WHAT THIS TASK INVOLVES
Return each line of the data below that contains the string "domain".

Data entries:

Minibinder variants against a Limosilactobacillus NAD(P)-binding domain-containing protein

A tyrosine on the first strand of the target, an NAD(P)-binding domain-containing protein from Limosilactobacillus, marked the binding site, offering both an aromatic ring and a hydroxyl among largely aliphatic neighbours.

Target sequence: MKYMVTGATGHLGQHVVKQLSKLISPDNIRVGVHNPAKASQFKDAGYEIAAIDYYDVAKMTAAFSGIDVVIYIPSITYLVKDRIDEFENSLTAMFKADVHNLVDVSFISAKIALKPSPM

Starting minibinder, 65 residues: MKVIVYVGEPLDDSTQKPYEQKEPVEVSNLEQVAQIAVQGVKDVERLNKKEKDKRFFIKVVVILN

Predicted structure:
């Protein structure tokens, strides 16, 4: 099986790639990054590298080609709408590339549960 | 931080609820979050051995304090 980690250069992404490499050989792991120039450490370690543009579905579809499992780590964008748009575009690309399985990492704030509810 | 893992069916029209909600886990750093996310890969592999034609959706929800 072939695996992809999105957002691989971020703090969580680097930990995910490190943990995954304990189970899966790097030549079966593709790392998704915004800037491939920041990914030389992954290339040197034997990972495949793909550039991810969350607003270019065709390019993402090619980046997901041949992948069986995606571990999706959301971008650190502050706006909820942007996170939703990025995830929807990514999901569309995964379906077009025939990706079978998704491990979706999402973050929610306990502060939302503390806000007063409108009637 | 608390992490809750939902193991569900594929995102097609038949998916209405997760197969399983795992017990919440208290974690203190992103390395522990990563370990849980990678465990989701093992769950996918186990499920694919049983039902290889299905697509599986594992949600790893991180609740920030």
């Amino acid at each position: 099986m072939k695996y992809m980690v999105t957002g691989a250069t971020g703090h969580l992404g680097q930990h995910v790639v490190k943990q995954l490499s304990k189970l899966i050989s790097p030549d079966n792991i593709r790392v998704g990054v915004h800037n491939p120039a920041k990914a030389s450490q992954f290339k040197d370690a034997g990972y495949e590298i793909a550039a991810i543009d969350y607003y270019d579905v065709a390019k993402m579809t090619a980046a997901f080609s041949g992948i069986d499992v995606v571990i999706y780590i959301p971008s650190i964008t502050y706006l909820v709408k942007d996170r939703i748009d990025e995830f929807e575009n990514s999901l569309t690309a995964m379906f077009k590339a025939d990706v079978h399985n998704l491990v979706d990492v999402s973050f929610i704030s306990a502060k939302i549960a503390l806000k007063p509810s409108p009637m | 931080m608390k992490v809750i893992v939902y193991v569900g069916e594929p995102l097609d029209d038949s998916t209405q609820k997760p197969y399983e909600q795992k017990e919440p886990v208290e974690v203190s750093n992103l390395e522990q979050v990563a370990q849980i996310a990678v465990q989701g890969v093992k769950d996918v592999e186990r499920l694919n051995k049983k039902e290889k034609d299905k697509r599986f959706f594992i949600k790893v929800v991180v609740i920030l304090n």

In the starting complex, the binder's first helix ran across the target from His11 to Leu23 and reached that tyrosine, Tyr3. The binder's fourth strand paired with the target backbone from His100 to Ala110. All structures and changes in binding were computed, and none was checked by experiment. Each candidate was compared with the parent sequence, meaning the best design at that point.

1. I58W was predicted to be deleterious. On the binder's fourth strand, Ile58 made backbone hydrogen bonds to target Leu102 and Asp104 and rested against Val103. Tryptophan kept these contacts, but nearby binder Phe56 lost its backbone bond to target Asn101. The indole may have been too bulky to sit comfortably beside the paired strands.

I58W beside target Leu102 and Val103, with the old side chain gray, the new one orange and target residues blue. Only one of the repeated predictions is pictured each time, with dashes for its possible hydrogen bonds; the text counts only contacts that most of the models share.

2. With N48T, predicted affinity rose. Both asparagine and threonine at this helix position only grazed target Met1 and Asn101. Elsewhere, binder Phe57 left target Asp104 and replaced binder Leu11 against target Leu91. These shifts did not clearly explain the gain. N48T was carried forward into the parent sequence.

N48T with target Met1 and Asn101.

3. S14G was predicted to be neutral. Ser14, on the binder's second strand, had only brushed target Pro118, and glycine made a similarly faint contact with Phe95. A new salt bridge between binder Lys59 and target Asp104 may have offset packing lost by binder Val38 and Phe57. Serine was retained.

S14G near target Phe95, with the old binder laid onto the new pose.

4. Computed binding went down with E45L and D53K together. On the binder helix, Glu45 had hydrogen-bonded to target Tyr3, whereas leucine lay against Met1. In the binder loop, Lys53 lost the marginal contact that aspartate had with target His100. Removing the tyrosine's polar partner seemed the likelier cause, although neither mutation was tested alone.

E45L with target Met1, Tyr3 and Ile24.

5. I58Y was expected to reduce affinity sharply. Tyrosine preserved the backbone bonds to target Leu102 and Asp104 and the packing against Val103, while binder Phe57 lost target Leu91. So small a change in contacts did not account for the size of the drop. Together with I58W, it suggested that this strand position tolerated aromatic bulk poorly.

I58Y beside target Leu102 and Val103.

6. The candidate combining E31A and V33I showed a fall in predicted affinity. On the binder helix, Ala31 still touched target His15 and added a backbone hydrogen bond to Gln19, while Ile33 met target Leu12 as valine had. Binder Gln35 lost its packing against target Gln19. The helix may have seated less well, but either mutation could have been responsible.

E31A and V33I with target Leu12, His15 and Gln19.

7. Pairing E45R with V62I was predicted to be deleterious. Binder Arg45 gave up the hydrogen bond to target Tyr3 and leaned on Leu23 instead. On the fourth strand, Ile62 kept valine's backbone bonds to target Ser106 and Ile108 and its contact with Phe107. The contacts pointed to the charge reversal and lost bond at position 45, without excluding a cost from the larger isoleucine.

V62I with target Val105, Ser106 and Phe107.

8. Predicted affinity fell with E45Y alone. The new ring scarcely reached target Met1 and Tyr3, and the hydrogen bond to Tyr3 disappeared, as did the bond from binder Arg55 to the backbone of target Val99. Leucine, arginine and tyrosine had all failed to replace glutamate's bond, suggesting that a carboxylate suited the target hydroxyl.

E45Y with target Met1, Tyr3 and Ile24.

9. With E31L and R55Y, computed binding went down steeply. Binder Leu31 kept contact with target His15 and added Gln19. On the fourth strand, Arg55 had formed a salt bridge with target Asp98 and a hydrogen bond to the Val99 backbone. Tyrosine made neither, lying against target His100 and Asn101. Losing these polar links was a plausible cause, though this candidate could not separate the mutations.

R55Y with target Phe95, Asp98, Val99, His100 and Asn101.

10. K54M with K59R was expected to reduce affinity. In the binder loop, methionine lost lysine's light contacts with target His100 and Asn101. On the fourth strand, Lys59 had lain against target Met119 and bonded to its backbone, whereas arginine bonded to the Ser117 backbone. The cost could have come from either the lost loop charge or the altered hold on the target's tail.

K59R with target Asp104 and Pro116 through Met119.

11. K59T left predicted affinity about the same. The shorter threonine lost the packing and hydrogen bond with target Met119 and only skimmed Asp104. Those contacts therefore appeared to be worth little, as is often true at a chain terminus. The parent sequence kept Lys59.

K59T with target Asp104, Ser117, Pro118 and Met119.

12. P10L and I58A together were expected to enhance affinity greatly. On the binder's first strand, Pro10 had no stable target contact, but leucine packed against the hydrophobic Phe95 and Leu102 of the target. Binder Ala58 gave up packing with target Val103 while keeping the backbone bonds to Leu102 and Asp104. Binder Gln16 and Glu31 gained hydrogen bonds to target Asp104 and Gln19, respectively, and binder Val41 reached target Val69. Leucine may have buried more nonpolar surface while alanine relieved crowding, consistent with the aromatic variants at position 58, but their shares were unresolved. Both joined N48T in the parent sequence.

---

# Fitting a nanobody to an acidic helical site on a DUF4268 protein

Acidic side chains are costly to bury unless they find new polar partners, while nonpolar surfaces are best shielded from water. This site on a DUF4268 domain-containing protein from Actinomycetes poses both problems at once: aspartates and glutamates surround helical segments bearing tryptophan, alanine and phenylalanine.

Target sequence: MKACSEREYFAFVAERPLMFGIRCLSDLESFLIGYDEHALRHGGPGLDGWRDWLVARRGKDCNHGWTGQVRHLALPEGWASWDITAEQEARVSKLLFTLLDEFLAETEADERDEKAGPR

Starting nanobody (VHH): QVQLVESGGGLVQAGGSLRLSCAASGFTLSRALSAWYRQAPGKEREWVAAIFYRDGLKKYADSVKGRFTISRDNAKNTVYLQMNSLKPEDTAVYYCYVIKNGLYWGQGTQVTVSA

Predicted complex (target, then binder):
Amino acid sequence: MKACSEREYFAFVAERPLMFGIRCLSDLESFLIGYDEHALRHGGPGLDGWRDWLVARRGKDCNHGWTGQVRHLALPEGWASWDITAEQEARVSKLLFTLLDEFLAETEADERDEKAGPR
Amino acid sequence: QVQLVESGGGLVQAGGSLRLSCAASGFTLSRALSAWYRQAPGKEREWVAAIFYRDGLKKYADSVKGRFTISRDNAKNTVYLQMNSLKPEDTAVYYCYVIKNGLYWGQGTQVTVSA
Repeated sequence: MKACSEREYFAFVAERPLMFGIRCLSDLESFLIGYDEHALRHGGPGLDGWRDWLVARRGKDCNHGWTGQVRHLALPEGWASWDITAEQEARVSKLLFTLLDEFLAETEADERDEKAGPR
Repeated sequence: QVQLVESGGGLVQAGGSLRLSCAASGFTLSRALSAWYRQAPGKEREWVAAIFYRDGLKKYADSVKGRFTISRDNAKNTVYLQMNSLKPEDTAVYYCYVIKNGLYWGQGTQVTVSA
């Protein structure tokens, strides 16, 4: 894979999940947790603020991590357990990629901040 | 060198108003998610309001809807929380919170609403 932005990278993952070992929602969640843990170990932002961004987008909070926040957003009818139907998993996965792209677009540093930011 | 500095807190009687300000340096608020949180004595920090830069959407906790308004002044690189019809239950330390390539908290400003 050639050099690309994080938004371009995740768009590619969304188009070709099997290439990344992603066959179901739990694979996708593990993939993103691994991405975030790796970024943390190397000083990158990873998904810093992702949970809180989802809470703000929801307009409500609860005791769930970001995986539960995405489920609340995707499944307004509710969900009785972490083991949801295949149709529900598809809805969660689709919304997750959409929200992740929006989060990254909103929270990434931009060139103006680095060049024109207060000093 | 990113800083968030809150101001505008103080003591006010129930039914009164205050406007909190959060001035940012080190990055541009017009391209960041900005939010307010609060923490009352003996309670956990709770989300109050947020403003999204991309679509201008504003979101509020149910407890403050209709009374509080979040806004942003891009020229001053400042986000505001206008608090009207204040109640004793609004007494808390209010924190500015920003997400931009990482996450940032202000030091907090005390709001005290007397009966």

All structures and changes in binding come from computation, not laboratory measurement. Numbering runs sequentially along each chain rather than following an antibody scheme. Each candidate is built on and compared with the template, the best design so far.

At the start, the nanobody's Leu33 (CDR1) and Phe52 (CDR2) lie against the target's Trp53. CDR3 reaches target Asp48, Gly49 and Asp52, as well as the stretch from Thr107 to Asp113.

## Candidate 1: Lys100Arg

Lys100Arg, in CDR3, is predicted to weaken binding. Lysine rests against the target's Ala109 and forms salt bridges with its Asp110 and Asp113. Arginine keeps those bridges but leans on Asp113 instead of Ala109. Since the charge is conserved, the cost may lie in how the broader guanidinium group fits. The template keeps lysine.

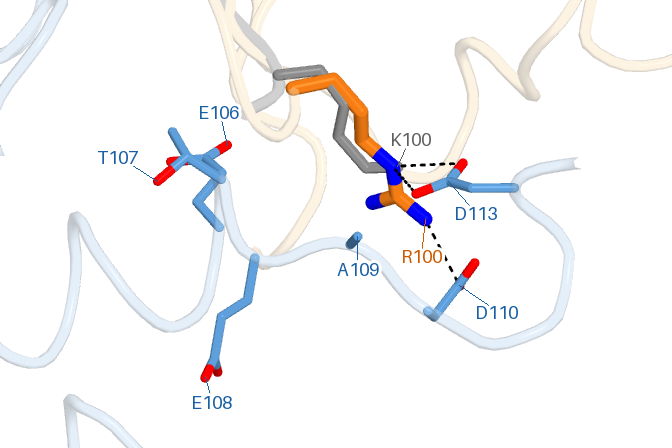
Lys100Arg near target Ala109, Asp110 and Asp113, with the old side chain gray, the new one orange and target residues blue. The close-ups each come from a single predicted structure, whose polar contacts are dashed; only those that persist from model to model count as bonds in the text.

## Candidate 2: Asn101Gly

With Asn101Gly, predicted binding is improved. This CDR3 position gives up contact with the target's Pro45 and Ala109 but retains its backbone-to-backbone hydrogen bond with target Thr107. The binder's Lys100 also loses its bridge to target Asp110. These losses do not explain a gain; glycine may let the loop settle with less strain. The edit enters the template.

SOLUTION TO THIS PROBLEM
Minibinder variants against a Limosilactobacillus NAD(P)-binding domain-containing protein
A tyrosine on the first strand of the target, an NAD(P)-binding domain-containing protein from Limosilactobacillus, marked the binding site, offering both an aromatic ring and a hydroxyl among largely aliphatic neighbours.
Acidic side chains are costly to bury unless they find new polar partners, while nonpolar surfaces are best shielded from water. This site on a DUF4268 domain-containing protein from Actinomycetes poses both problems at once: aspartates and glutamates surround helical segments bearing tryptophan, alanine and phenylalanine.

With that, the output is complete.